What the Decision Said
The majority opinion framed the main question in this case as whether the statutory provision allowing the president to “regulate importation” under IEEPA includes the authority to impose tariffs. Reviewing the statutory context, the court emphasized that IEEPA has historically been used to restrict transactions—such as freezing assets or banning certain imports and exports—rather than adjusting tariff rates. It also noted that Congress has enacted numerous trade statutes that grant tariff‑setting authority in explicit, limited circumstances, suggesting that IEEPA was never intended to serve as a broad tariff power. The court also found that reading IEEPA to authorize unlimited tariffs would upset the balance of congressional control over foreign commerce.
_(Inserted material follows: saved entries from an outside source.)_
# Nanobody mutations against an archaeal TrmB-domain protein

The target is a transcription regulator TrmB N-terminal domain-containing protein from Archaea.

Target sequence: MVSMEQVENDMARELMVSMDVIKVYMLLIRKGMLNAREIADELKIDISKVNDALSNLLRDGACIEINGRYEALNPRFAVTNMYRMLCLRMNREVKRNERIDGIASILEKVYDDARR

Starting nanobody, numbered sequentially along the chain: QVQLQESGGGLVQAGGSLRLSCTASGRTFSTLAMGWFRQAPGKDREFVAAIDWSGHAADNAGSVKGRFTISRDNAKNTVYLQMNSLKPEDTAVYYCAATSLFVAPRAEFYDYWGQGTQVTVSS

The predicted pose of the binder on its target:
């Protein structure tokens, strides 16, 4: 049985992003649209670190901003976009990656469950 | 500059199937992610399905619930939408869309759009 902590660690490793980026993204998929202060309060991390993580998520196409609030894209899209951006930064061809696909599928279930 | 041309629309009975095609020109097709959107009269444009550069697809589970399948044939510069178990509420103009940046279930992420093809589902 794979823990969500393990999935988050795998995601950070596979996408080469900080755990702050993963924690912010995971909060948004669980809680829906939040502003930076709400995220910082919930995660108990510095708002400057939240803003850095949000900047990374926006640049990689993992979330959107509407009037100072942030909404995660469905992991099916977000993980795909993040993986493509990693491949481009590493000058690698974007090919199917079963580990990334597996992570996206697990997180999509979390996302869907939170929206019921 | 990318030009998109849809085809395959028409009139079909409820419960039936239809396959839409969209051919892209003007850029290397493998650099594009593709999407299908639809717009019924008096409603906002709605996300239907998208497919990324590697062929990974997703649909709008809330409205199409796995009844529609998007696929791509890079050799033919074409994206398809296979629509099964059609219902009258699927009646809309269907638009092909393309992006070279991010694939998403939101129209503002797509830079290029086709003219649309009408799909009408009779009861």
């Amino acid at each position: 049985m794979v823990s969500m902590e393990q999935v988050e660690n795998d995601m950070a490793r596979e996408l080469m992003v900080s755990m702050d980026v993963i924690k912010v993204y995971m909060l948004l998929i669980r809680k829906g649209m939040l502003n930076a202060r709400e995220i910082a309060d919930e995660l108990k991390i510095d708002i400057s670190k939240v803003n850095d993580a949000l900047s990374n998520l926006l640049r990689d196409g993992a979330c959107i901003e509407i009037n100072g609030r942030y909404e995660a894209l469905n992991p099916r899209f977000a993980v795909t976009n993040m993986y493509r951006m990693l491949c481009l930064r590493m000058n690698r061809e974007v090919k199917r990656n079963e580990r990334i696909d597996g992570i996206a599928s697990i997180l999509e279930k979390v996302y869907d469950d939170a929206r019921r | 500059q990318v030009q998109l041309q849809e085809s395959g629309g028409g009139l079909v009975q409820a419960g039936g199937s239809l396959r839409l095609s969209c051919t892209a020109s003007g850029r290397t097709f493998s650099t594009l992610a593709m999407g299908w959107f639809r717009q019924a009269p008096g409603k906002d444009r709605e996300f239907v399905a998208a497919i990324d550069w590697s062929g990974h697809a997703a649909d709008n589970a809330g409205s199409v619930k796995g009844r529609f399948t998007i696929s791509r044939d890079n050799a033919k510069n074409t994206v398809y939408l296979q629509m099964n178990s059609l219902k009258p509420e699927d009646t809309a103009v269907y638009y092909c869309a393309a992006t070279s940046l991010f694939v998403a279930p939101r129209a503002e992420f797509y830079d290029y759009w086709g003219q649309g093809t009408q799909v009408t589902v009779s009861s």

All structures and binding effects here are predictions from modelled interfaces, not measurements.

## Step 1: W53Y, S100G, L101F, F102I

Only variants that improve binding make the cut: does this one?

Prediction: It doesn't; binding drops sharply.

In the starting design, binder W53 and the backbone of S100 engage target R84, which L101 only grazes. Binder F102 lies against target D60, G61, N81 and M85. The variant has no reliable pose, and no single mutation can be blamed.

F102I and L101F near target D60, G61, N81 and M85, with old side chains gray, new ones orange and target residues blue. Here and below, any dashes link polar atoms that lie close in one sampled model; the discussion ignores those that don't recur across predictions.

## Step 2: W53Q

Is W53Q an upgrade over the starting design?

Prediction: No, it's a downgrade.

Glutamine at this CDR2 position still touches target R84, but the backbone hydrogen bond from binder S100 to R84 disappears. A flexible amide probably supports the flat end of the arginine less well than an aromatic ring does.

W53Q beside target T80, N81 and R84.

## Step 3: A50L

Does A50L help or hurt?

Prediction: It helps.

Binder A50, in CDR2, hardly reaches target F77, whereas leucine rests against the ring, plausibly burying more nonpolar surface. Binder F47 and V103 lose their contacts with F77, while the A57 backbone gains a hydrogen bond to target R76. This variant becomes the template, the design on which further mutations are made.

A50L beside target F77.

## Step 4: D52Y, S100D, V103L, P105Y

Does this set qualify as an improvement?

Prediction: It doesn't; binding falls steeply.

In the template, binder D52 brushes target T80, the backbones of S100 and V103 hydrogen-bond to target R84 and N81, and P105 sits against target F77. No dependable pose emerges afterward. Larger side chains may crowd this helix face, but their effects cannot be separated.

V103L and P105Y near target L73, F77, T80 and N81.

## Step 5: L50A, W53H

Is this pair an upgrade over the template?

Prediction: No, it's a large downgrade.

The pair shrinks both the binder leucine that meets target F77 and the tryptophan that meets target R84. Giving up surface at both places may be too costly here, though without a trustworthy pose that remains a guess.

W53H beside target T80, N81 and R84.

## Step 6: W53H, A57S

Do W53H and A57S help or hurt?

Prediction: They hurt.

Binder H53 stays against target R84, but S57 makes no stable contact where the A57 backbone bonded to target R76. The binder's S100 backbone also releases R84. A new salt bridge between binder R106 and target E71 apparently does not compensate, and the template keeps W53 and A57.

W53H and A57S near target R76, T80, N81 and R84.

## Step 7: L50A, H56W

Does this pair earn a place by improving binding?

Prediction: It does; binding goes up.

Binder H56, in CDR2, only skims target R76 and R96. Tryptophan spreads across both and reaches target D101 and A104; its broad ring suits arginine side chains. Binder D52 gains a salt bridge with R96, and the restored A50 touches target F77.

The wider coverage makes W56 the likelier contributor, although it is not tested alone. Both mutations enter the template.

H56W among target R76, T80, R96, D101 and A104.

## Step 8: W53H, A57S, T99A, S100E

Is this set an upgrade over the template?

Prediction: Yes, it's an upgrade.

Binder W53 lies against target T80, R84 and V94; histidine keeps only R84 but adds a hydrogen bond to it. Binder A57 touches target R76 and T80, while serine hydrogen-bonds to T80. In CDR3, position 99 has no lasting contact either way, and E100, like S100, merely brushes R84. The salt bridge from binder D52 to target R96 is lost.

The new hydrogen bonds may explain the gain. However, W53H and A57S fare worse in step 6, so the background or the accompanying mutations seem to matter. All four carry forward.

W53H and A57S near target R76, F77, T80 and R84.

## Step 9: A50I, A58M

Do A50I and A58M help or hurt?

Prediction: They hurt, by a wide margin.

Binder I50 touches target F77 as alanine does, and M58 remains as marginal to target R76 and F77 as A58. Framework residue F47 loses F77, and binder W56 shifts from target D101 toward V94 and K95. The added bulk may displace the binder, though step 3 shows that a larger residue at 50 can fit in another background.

Further, the court rejected the government’s argument that emergencies justify expanding presidential authority in this context. Although IEEPA gives the president flexibility when responding to extraordinary threats, the court held that it does not override clear structural limits on tariff authority. Because nothing in the statutory text suggested that Congress intended to delegate such sweeping power, the court concluded that the president’s tariff proclamations exceeded his statutory authority. As such, the court declined to address whether the tariffs also violated the non-delegation doctrine.
Accordingly, the majority held that IEEPA does not authorize the tariffs imposed by President Trump, effectively invalidating all executive orders imposing tariffs under IEEPA.
Several justices filed separate opinions. Justice Gorsuch concurred, emphasizing his agreement with the majority’s conclusion that IEEPA does not authorize presidential tariff‑setting but criticizing other members of the court for not applying the major questions doctrine with full force to the IEEPA tariffs. Justice Kagan, joined by justices Sotomayor and Jackson, also concurred, reasoning that the court could strike down the tariffs without relying on the major questions doctrine at all. Jackson also concurred separately, noting her preference to use legislative history to interpret IEEPA.
Justice Kavanaugh, joined by justices Thomas and Alito, dissented. Kavanaugh said he would have upheld the tariffs because he believed IEEPA’s plain language, together with the historical precedent of tariffs imposed under IEEPA’s predecessor statute, provided the president the authority to impose tariffs.
Notably, Kavanaugh also explained that the majority’s decision “might not substantially constrain a President’s ability to order tariffs going forward” because “numerous other federal statutes authorize the President to impose tariffs and might justify most (if not all) of the tariffs at issue in this case—albeit perhaps with a few additional procedural steps that IEEPA, as an emergency statute, does not require.” Such statutes include the Trade Expansion Act of 1962 (Section 232), the Trade Act of 1974 (sections 122, 201, and 301), and the Tariff Act of 1930 (Section 338).
(As of press time President Trump had declared his intention to issue, but had not yet signed, an executive order imposing a global 10 percent tariff under Section 122, which by law may only remain in effect for 150 days unless Congress approves an extension.)
The case will now return to the CAFC and then the CIT. The CAFC had already partly vacated the CIT’s decision because it had erroneously issued a universal injunction. Now the CIT will have to decide the appropriate remedy for the now-invalidated tariffs, including whether and how refunds should be processed.